Another wonderful change was Cat’s actions and involvement. After the last book where she spent the vast majority of it being dragged around in other people’s plans, here she was involved. She didn’t always take charge and sometimes she had to follow as much as lead – which was appropriate all things considered (why should the millennia old Mancheres defer to Cat after all?) but she had constant input, intelligent input and was a meaningful part of their plans as well as adding her own plans and ideas that they followed. She was integral, not just for her special shiny powers, but also for her own choice of what to do and how to do it. In this book she was not just a strong, intelligent woman with her own ideas and unwilling to be dictated to, but she was also a team player – and I think that’s important. Often in Urban Fantasy “strong, independent woman” and “works well with others” are considered mutually exclusive – either she’s domineering, violent or drives people off, or she’s a passive follower. Or she refuses to work with others and insists on doing her own thing. This was one of the few times we see a character who is happy to work with others, as an equal, without having to be a complete arsehole or a complete puppet or a loose cannon.
We had a powerful emotional scene with Don – but it was appropriate, right and humbling. It wasn’t milked for gratuitous angst and navel gazing nor was it brushed over casually. I also liked the point that even with all of their powers and abilities, there were some scourges even they couldn’t fight.
Which is an important part of the emotional scenes in this book – they were all appropriate, neither underdone nor over-exaggerated and all justified, none of the manufactured, convoluted bad tempers we saw in the last book.
On a less ideal front, I’m not sure about the whole concept of the ghouls rising up against the vampires, especially since, with the exception of Majestic, we’ve not seen any ghouls with the kind of power master vampires have – and ghouls are reliant on vampires to create new ghouls. It seems unlikely that the ghouls would worry about being a client race simply because if the vampires wanted that they already would be – and already seem to be. Especially since, in the past, division has been by family line or clan rather than by ghoul or vampire. Vampires haven’t felt kinship outside of their line – and a ghoul of Bones’ line has been closer to a vampire of Bones’ line than he is to ghouls of another line. This new division and the idea of a ghoul nation doesn’t ring very true with me.
I do like the character of Majestic, I like her a lot. She can hold her own with Mancheres, Bones and Vlad. She’s clever, ruthless and manipulative without being evil, cruel or callous (certainly no more so than the other Master undead) and while there is an element of dark skinned woo-woo there, any undead being of her power has woo-woo. Still, there’s a little voodoo fetishism going on there.
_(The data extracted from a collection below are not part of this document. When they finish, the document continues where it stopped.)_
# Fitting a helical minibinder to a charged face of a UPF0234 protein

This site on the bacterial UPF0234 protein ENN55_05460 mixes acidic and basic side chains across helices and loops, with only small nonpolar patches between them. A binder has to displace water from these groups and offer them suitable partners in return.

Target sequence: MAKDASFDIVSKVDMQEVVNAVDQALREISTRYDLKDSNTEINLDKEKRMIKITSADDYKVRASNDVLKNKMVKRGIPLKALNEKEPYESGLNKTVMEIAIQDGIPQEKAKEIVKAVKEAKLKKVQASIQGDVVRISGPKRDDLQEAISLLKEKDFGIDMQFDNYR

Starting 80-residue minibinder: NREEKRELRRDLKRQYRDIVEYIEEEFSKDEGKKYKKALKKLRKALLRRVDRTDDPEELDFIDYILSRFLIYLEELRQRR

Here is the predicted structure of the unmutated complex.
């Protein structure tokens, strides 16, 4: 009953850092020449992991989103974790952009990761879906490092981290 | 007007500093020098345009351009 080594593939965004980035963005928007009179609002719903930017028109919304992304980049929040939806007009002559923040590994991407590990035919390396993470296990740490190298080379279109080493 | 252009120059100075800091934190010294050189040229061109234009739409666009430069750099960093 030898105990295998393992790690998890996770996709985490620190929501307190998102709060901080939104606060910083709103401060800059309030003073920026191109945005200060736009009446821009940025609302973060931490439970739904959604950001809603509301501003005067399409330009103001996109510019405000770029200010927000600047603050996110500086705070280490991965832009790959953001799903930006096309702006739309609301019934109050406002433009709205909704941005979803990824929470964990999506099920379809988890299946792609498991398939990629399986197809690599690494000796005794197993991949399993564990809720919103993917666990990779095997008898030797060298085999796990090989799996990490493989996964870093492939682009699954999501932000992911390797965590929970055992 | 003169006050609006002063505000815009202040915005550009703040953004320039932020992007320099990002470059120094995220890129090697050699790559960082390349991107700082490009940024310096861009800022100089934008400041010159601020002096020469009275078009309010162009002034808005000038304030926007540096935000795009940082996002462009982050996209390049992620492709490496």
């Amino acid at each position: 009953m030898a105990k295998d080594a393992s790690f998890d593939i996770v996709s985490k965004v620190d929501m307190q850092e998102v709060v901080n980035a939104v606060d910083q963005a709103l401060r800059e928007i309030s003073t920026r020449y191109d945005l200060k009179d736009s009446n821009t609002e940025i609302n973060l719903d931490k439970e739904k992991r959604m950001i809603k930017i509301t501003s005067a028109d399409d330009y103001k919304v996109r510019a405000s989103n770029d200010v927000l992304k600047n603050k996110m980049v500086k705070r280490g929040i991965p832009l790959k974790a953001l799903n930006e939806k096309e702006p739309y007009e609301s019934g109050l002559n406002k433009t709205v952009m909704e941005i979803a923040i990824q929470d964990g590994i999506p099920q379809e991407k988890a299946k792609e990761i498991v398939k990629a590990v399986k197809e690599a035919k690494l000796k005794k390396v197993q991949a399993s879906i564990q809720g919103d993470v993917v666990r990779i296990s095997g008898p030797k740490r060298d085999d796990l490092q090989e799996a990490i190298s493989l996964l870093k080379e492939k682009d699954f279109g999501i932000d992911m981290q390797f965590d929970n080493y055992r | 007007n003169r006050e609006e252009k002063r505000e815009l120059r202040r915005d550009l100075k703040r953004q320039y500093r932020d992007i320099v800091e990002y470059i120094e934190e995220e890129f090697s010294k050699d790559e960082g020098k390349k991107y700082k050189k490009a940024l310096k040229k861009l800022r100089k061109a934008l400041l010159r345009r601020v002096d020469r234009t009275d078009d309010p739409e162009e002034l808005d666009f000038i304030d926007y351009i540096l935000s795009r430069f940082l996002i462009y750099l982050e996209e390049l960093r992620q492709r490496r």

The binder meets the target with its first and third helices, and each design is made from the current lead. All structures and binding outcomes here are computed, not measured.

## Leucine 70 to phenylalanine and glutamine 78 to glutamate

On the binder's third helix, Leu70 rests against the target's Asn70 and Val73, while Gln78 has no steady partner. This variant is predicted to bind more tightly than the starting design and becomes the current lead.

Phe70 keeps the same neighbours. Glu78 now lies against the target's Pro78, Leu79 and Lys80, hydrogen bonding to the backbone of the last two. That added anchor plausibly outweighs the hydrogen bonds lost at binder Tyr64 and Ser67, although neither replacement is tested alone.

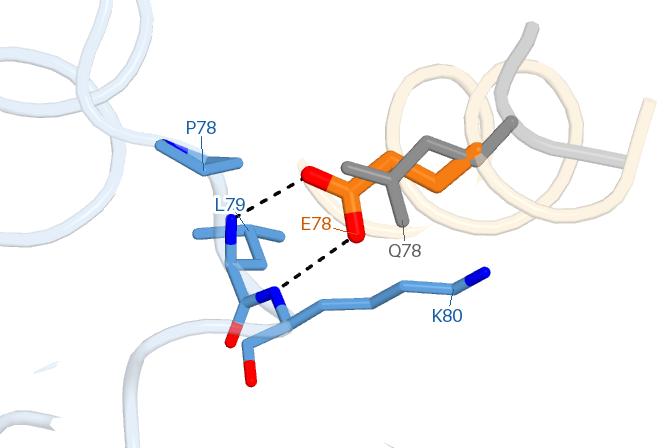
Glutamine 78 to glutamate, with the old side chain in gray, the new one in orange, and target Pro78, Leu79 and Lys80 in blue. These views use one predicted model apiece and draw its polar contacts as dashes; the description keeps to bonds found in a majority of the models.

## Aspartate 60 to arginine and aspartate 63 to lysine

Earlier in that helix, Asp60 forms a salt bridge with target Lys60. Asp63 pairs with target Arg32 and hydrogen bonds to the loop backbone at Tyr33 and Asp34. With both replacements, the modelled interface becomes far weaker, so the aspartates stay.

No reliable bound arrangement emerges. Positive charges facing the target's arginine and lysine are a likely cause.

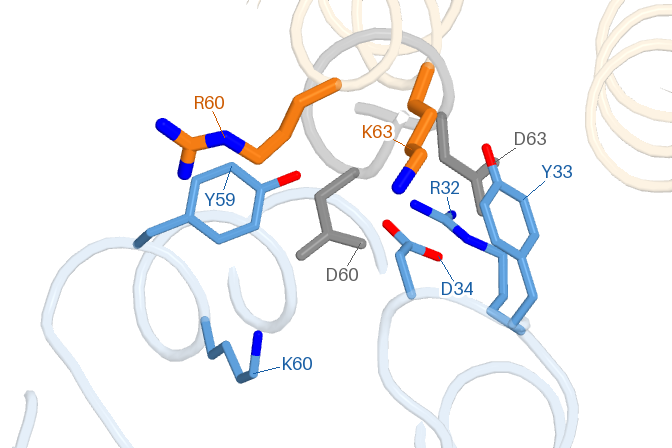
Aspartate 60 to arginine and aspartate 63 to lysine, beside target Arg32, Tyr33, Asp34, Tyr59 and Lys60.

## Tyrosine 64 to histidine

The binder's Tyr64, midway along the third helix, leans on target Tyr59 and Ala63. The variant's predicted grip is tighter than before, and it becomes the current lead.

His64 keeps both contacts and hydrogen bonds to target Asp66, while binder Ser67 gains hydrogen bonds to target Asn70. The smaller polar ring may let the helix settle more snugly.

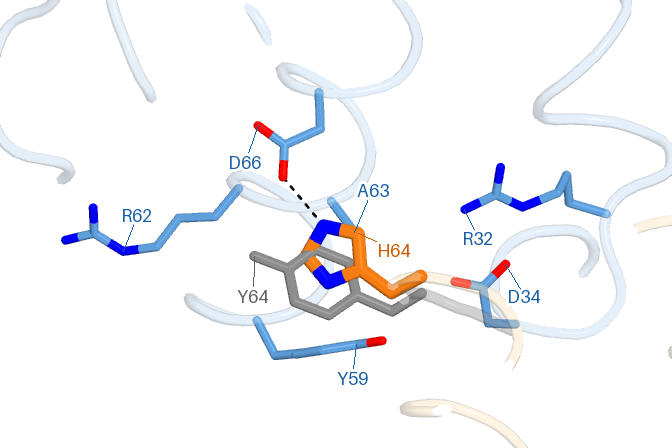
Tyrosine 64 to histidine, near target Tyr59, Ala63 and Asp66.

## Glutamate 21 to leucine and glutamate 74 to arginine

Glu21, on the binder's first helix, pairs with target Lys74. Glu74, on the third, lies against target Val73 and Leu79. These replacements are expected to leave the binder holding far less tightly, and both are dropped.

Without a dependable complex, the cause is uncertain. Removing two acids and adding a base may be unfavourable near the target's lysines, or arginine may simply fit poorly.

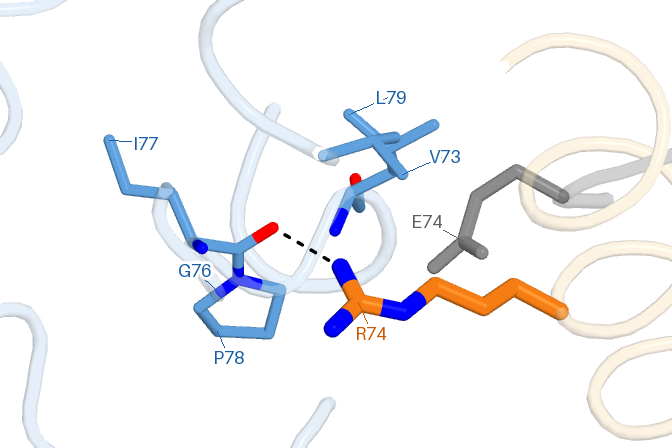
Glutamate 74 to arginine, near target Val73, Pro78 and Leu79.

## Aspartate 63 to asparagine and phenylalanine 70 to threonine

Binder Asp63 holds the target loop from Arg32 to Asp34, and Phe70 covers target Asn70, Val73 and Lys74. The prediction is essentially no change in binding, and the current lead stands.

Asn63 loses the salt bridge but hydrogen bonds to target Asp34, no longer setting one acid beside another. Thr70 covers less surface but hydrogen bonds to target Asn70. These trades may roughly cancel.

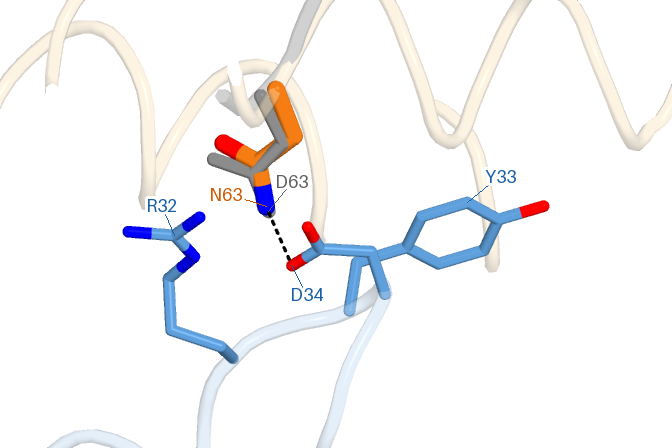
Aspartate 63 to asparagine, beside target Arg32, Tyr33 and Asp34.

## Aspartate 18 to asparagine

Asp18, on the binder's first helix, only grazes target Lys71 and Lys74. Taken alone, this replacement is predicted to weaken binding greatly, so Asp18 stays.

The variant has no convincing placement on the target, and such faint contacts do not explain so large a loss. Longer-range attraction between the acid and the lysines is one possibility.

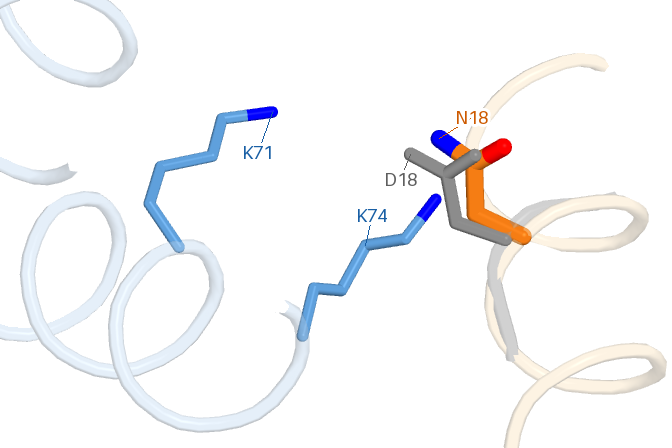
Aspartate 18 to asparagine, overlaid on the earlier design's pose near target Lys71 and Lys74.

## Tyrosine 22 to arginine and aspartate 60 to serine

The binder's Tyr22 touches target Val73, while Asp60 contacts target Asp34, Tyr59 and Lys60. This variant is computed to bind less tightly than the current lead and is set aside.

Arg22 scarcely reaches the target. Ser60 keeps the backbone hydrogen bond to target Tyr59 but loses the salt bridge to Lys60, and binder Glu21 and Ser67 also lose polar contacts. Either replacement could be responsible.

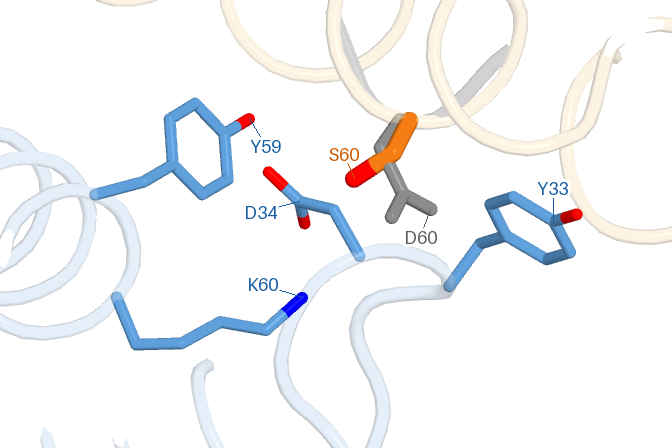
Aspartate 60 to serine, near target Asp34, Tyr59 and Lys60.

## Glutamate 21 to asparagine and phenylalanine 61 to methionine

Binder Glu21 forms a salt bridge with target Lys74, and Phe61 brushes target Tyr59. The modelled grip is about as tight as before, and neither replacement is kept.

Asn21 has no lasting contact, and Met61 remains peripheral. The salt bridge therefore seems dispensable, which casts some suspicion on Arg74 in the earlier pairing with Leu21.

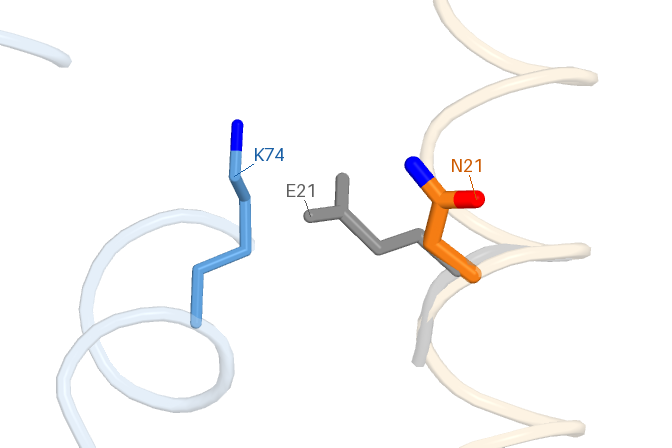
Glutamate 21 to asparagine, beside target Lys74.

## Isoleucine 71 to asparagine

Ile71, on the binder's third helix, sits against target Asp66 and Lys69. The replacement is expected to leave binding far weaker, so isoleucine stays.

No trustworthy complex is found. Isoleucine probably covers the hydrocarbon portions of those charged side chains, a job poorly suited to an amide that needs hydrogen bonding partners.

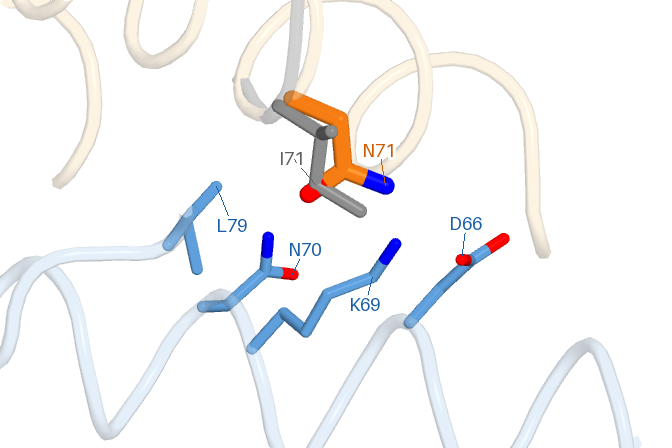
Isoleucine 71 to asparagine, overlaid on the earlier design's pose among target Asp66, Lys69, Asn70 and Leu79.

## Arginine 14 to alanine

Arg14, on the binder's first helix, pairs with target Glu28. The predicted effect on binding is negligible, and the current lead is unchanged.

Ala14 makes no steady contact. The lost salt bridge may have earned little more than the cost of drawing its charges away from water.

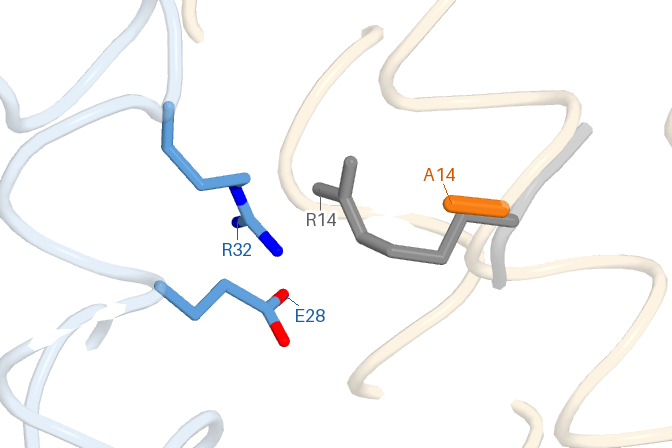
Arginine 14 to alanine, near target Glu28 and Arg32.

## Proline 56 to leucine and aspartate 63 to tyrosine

There is a racially diverse cast of characters and it is interesting to see the greatest and most powerful forces in the Undead world we’ve seen are POC. In addition, we don’t have the old trope of having a leader as a POC – which shows power but also means you don’t have to give them any screen time. On the flip side, I’m not happy about the hints of comparing the ghoul hatred of vampires to racial bigotry – it was only hinted, otherwise I’d be stomping my foot a lot more, but it was there and I dislike it.
The plot itself was wonderful – there was a sense of the epic, it was well paced, there were moments of confusion, everything didn’t always go to plan. The characters are crafty and manipulative in a wonderful way – I do love to see these ancient and clever undead beings be actually ancient and clever, especially since it has been one of my criticisms of Bones (who does not feel his age). The battles were well done without being drawn out or giving you the sense that the enemies are queuing up to fight the protagonist. Cat is a super special shiny powered chosen one but so far there’s no Mary Sueness about it nor is she a ridiculously overpowered protagonist.
All in all, this book was a great step up from the last one. Well paced, interesting, attention grabbing plot with strong, real characters having realistic, well portrayed emotion and a world that continues to be appealing and fun to explore.